I long ago realized that if I am not writing, I don’t feel right, and that applies whether or not anybody reads my words. But I haven’t been writing. There’s so much material, but I’ve fallen silent. That was part of the original intent of this blog…it would be a place to write, possibly to connect with others, but mostly just to write. An open journal, if you will. Everyone has a blog these days, and this one is certainly less clever and splashy and important than many of those others, but I feel inclined to tend to it today.
Something I’ve been thinking about lately is what it means to have been a teacher, and the privilege of having had young people in my life. The other day, in the lobby of the doctor’s office in town, I heard someone call out to me, and it was a young man who had been in my sixth grade class more than twenty years ago. I remembered him clearly, right down to a particular green jacket he used to wear, and how kind he was with the children at the Storyteller Shelter, which our class visited as volunteers once or twice. Now he’s in a wheelchair. Fourteen years ago, he climbed and fell out of a redwood tree, and that was that. In the years that followed, I know he’s been in trouble, depressed, and had lots of hard times. But today he seemed in good spirits, and he was embarking on a new chapter of his life and seemed genuinely happy to see me. “I remember our Ancient Egyptian newspaper,” he said at one point, and for some reason, that touched my heart more than anything. It’s the kind of moment when you know that being a teacher was indeed a beautiful and worthy thing to have done.
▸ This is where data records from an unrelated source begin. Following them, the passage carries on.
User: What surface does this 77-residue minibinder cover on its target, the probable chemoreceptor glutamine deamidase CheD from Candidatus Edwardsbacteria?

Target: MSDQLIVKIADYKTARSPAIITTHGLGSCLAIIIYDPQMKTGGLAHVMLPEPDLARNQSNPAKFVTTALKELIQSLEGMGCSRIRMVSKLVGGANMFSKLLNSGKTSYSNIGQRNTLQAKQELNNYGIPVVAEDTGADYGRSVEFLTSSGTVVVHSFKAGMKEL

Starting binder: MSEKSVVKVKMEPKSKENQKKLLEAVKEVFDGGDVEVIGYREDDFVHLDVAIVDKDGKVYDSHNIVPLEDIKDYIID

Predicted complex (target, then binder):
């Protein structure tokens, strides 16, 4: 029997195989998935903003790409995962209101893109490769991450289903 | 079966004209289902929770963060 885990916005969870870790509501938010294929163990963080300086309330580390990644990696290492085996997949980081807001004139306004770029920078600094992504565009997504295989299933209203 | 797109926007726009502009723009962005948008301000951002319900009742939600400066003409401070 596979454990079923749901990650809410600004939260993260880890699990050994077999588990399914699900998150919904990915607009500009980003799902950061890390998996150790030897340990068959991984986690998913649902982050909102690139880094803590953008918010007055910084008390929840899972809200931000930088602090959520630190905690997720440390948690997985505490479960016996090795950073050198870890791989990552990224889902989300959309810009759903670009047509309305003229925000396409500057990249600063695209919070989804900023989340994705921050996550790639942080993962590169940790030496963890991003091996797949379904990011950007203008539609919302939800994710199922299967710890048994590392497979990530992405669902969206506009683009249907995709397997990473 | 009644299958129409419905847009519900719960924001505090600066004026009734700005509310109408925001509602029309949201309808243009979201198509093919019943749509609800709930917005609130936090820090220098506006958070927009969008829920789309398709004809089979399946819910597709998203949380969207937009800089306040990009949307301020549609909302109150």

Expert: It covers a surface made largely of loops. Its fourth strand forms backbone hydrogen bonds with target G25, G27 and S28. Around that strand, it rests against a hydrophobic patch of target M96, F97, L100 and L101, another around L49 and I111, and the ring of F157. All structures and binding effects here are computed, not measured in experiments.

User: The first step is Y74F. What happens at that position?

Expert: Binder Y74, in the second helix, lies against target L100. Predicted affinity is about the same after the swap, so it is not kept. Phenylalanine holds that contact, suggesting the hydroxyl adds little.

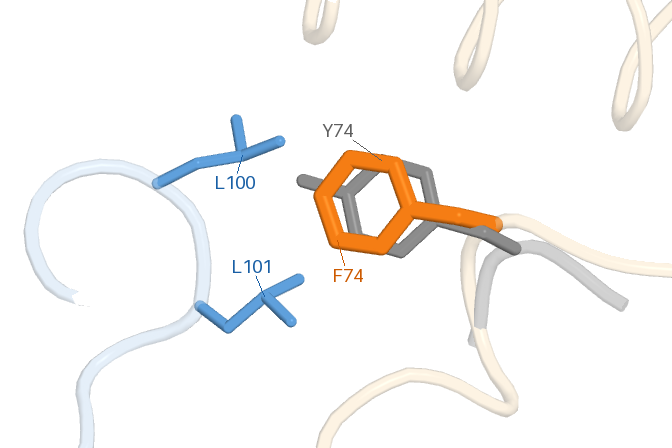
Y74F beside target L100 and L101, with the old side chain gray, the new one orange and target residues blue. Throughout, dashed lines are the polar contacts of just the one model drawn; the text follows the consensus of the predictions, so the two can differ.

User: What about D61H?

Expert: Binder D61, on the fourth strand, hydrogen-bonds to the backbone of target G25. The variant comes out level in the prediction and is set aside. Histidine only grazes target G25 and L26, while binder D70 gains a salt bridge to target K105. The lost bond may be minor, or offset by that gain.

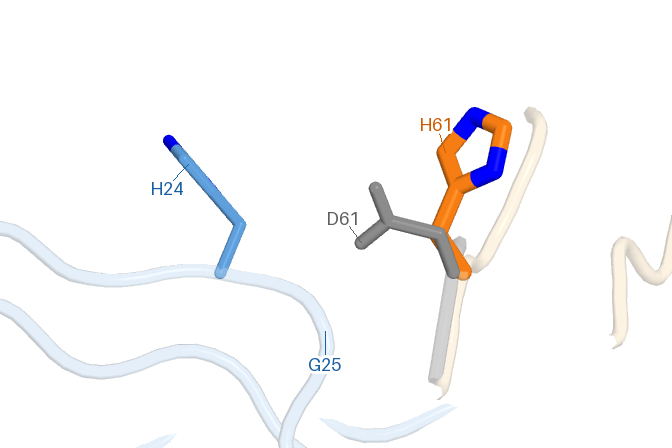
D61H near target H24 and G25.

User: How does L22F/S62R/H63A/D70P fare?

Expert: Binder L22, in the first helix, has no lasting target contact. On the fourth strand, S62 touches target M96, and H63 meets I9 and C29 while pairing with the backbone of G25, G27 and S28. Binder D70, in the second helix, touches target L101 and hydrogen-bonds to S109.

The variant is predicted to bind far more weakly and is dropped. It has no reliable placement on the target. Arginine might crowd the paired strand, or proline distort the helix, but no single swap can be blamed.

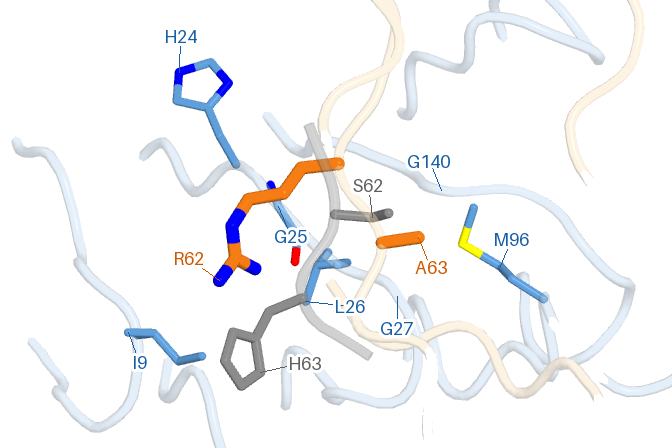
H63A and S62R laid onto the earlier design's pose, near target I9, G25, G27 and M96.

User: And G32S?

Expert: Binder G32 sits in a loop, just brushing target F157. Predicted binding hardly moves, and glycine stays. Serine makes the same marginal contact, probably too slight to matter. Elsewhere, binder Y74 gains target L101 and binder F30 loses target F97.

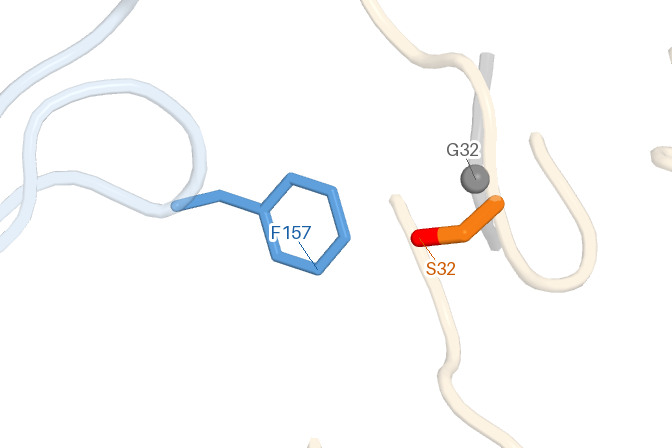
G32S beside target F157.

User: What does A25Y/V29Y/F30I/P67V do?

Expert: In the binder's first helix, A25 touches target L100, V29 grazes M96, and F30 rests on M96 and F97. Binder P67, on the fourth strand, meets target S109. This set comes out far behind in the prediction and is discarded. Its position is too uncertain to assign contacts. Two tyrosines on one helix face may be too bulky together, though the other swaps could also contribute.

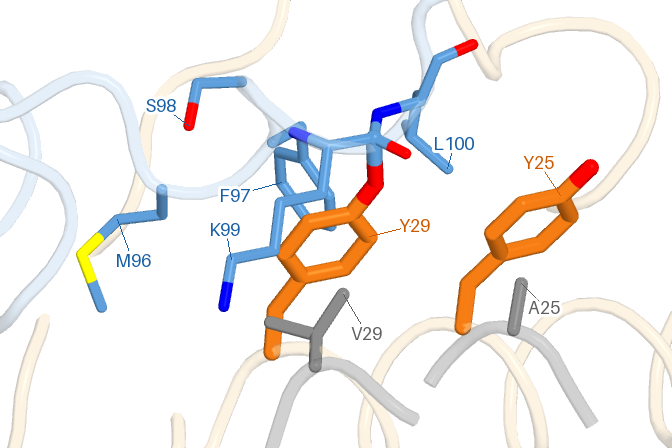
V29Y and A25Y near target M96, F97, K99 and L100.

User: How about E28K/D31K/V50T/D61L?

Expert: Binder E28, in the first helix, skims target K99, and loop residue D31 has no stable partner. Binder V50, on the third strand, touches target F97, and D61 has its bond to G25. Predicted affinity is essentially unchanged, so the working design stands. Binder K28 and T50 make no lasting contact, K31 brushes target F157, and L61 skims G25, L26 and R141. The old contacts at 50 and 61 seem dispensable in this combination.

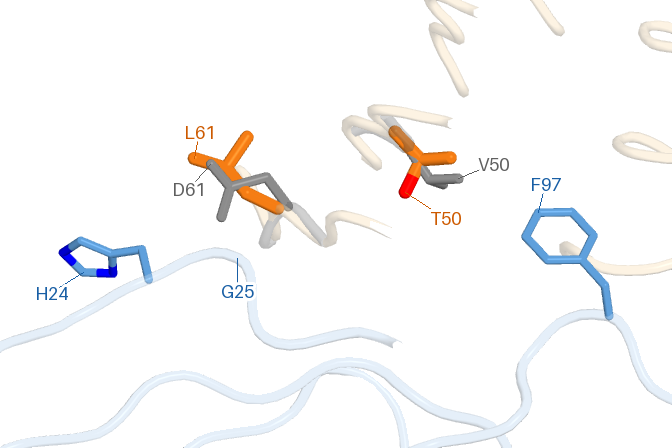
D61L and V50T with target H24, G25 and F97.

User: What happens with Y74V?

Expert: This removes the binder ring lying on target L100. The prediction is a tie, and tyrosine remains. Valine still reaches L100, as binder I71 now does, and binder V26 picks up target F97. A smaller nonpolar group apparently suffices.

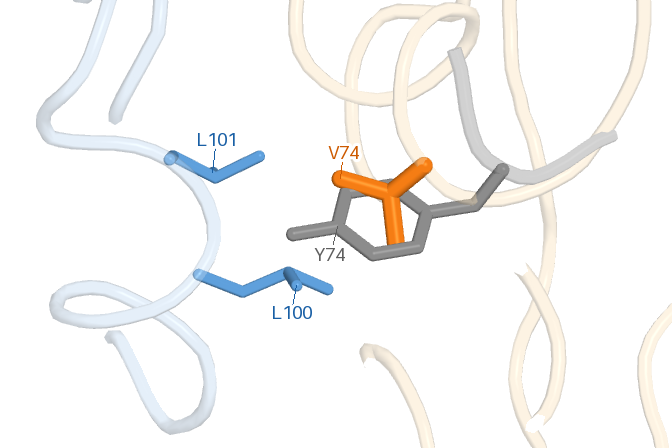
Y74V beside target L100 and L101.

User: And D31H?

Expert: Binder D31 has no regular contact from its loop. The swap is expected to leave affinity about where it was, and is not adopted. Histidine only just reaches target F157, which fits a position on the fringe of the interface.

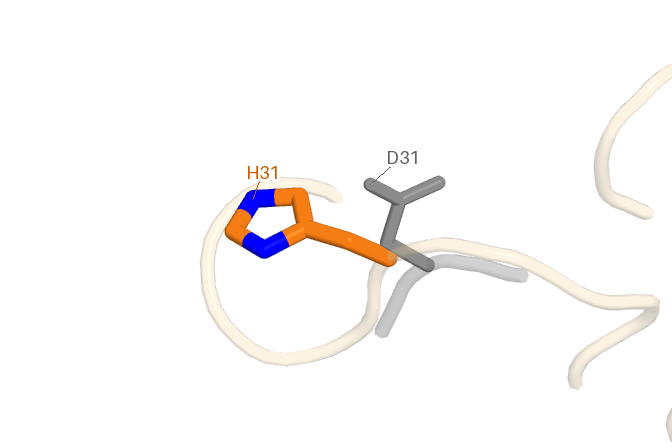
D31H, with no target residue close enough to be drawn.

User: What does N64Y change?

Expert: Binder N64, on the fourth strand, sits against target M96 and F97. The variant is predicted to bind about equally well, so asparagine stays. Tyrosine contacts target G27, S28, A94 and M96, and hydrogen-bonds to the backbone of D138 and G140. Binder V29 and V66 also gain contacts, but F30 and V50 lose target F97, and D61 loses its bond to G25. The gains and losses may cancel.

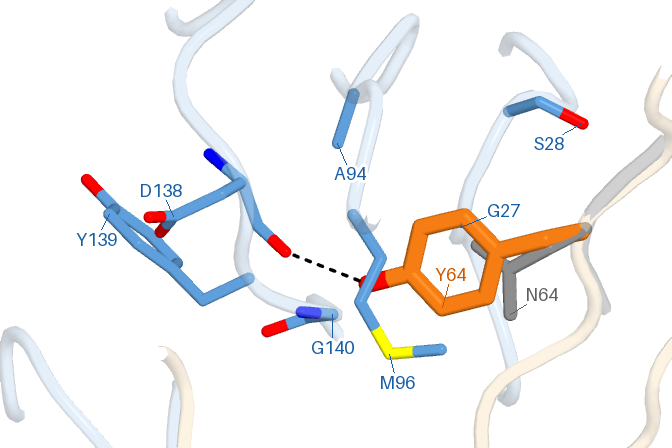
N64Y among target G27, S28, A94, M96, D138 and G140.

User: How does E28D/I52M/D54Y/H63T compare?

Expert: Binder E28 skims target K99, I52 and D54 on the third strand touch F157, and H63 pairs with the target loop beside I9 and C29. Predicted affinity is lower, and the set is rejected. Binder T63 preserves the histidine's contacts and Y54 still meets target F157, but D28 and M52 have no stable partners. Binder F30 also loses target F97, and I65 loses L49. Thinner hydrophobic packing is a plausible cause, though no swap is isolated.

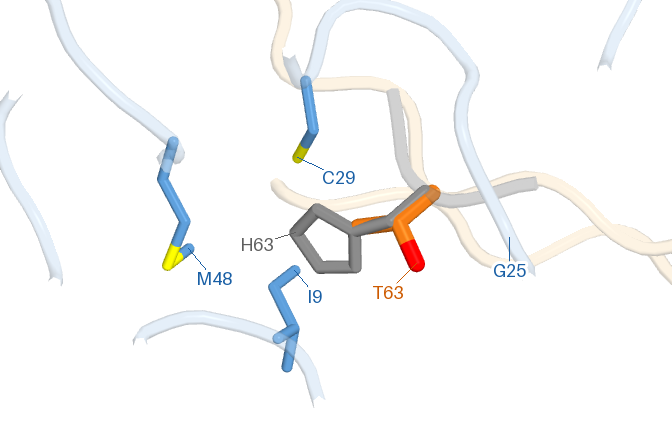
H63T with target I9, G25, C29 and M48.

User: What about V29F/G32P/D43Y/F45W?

While we were talking in the lobby, yet another of my grown-up former students stepped out of an elevator and called out my name excitedly. “I’ve been thinking about you,” she said. “I need to talk to you!” Let me tell you, at this point in my life, the idea that a young person is thinking about me and even wants to talk to me is very flattering indeed, and a boost to my morale. She told me that she’s working for a local newspaper, and she was remembering the interviews we used to do. She was with us in fact when we interviewed Jackson Browne, such a memorable day. But she has questions about interviewing and writing and all sort of things…she hadn’t realized how complicated it was, and maybe we could get together and talk about it sometime. I felt special and appreciated. (I’m easy.)
I’ve had chance encounters and conversations with at least five former students in the last month or so, and the importance in my life of connecting (and staying connected) to a younger generation has been a pretty good thing for me to think about. A week ago, I also had the privilege of interviewing an extraordinary young man from South Sudan for The Living Stories Collective, and that was humbling. To me, it all reaffirms the interconnectedness of lives, and how much we have to learn from one another, and that listening, and sharing, and kindness are what matter…still, and always.
Right now, though, the rain has subsided to a mist, and I need to step outside and check things out, so this is a good place to leave off. I’ll be back, I promise, whether or not there’s anyone to read this. In short, I am still amazed…even if dismayed, discouraged, or sad…and I just feel better for having written.